▶ _Directions_: Each entry must be output exactly as it appears.

Data items
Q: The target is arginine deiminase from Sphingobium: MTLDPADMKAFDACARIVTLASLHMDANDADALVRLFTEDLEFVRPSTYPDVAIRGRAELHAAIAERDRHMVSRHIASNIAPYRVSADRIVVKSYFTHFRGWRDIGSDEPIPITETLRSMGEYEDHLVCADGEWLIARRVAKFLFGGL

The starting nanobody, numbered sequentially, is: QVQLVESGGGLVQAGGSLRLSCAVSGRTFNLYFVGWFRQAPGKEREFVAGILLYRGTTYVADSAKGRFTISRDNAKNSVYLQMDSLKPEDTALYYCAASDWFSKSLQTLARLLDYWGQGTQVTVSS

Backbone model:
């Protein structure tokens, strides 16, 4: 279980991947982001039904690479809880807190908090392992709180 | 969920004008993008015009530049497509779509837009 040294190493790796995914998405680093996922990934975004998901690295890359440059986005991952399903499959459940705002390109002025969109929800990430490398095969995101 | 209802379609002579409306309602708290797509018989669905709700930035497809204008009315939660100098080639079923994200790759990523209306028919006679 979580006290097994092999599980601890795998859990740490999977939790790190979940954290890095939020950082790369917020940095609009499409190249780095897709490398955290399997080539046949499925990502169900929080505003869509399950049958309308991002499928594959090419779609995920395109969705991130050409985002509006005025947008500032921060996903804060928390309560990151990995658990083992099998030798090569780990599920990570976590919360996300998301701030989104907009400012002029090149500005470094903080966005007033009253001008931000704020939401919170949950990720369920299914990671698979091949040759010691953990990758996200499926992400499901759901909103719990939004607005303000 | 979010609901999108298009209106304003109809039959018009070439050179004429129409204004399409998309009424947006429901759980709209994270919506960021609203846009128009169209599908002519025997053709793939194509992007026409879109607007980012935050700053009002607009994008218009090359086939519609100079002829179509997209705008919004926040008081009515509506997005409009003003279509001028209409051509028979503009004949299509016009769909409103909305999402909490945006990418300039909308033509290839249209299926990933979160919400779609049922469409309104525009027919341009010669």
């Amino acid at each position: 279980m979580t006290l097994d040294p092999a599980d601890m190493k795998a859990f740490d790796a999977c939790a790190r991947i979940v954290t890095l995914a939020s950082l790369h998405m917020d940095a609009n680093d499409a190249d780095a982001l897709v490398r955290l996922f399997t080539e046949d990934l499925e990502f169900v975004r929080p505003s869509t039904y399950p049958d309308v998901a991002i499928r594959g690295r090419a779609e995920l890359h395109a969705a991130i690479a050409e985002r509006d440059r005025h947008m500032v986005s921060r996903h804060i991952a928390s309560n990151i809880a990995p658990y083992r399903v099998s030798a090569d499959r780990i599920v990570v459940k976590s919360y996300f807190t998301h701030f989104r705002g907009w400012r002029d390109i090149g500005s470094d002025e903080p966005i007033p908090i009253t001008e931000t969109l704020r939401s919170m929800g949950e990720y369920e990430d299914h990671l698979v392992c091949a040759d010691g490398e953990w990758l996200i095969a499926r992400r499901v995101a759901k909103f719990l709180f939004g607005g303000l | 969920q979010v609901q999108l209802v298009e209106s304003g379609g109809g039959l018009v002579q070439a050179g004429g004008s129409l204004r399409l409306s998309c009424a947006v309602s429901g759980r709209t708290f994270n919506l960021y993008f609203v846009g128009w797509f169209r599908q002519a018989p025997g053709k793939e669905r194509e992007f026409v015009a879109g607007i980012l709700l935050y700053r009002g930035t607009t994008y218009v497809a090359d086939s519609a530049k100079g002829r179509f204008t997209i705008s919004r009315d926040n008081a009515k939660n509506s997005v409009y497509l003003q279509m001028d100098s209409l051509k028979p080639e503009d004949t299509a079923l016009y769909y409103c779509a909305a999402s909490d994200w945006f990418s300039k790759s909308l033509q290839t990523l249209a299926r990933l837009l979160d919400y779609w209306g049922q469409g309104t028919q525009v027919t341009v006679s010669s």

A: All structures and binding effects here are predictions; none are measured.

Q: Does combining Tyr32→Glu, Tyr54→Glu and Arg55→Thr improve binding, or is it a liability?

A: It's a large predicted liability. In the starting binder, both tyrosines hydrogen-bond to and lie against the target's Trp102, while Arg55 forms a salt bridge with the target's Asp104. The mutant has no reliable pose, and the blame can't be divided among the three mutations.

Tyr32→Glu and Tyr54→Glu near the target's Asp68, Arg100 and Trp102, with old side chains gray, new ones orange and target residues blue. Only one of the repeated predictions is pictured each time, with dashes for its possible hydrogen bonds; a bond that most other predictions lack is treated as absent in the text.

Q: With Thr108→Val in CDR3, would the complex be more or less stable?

▶ _Result_:
Q: The target is arginine deiminase from Sphingobium: MTLDPADMKAFDACARIVTLASLHMDANDADALVRLFTEDLEFVRPSTYPDVAIRGRAELHAAIAERDRHMVSRHIASNIAPYRVSADRIVVKSYFTHFRGWRDIGSDEPIPITETLRSMGEYEDHLVCADGEWLIARRVAKFLFGGL

The starting nanobody, numbered sequentially, is: QVQLVESGGGLVQAGGSLRLSCAVSGRTFNLYFVGWFRQAPGKEREFVAGILLYRGTTYVADSAKGRFTISRDNAKNSVYLQMDSLKPEDTALYYCAASDWFSKSLQTLARLLDYWGQGTQVTVSS

Backbone model:
């Protein structure tokens, strides 16, 4: 279980991947982001039904690479809880807190908090392992709180 | 969920004008993008015009530049497509779509837009 040294190493790796995914998405680093996922990934975004998901690295890359440059986005991952399903499959459940705002390109002025969109929800990430490398095969995101 | 209802379609002579409306309602708290797509018989669905709700930035497809204008009315939660100098080639079923994200790759990523209306028919006679 979580006290097994092999599980601890795998859990740490999977939790790190979940954290890095939020950082790369917020940095609009499409190249780095897709490398955290399997080539046949499925990502169900929080505003869509399950049958309308991002499928594959090419779609995920395109969705991130050409985002509006005025947008500032921060996903804060928390309560990151990995658990083992099998030798090569780990599920990570976590919360996300998301701030989104907009400012002029090149500005470094903080966005007033009253001008931000704020939401919170949950990720369920299914990671698979091949040759010691953990990758996200499926992400499901759901909103719990939004607005303000 | 979010609901999108298009209106304003109809039959018009070439050179004429129409204004399409998309009424947006429901759980709209994270919506960021609203846009128009169209599908002519025997053709793939194509992007026409879109607007980012935050700053009002607009994008218009090359086939519609100079002829179509997209705008919004926040008081009515509506997005409009003003279509001028209409051509028979503009004949299509016009769909409103909305999402909490945006990418300039909308033509290839249209299926990933979160919400779609049922469409309104525009027919341009010669």
């Amino acid at each position: 279980m979580t006290l097994d040294p092999a599980d601890m190493k795998a859990f740490d790796a999977c939790a790190r991947i979940v954290t890095l995914a939020s950082l790369h998405m917020d940095a609009n680093d499409a190249d780095a982001l897709v490398r955290l996922f399997t080539e046949d990934l499925e990502f169900v975004r929080p505003s869509t039904y399950p049958d309308v998901a991002i499928r594959g690295r090419a779609e995920l890359h395109a969705a991130i690479a050409e985002r509006d440059r005025h947008m500032v986005s921060r996903h804060i991952a928390s309560n990151i809880a990995p658990y083992r399903v099998s030798a090569d499959r780990i599920v990570v459940k976590s919360y996300f807190t998301h701030f989104r705002g907009w400012r002029d390109i090149g500005s470094d002025e903080p966005i007033p908090i009253t001008e931000t969109l704020r939401s919170m929800g949950e990720y369920e990430d299914h990671l698979v392992c091949a040759d010691g490398e953990w990758l996200i095969a499926r992400r499901v995101a759901k909103f719990l709180f939004g607005g303000l | 969920q979010v609901q999108l209802v298009e209106s304003g379609g109809g039959l018009v002579q070439a050179g004429g004008s129409l204004r399409l409306s998309c009424a947006v309602s429901g759980r709209t708290f994270n919506l960021y993008f609203v846009g128009w797509f169209r599908q002519a018989p025997g053709k793939e669905r194509e992007f026409v015009a879109g607007i980012l709700l935050y700053r009002g930035t607009t994008y218009v497809a090359d086939s519609a530049k100079g002829r179509f204008t997209i705008s919004r009315d926040n008081a009515k939660n509506s997005v409009y497509l003003q279509m001028d100098s209409l051509k028979p080639e503009d004949t299509a079923l016009y769909y409103c779509a909305a999402s909490d994200w945006f990418s300039k790759s909308l033509q290839t990523l249209a299926r990933l837009l979160d919400y779609w209306g049922q469409g309104t028919q525009v027919t341009v006679s010669s």

A: All structures and binding effects here are predictions; none are measured.

Q: Does combining Tyr32→Glu, Tyr54→Glu and Arg55→Thr improve binding, or is it a liability?

A: It's a large predicted liability. In the starting binder, both tyrosines hydrogen-bond to and lie against the target's Trp102, while Arg55 forms a salt bridge with the target's Asp104. The mutant has no reliable pose, and the blame can't be divided among the three mutations.

Tyr32→Glu and Tyr54→Glu near the target's Asp68, Arg100 and Trp102, with old side chains gray, new ones orange and target residues blue. Only one of the repeated predictions is pictured each time, with dashes for its possible hydrogen bonds; a bond that most other predictions lack is treated as absent in the text.

Q: With Thr108→Val in CDR3, would the complex be more or less stable?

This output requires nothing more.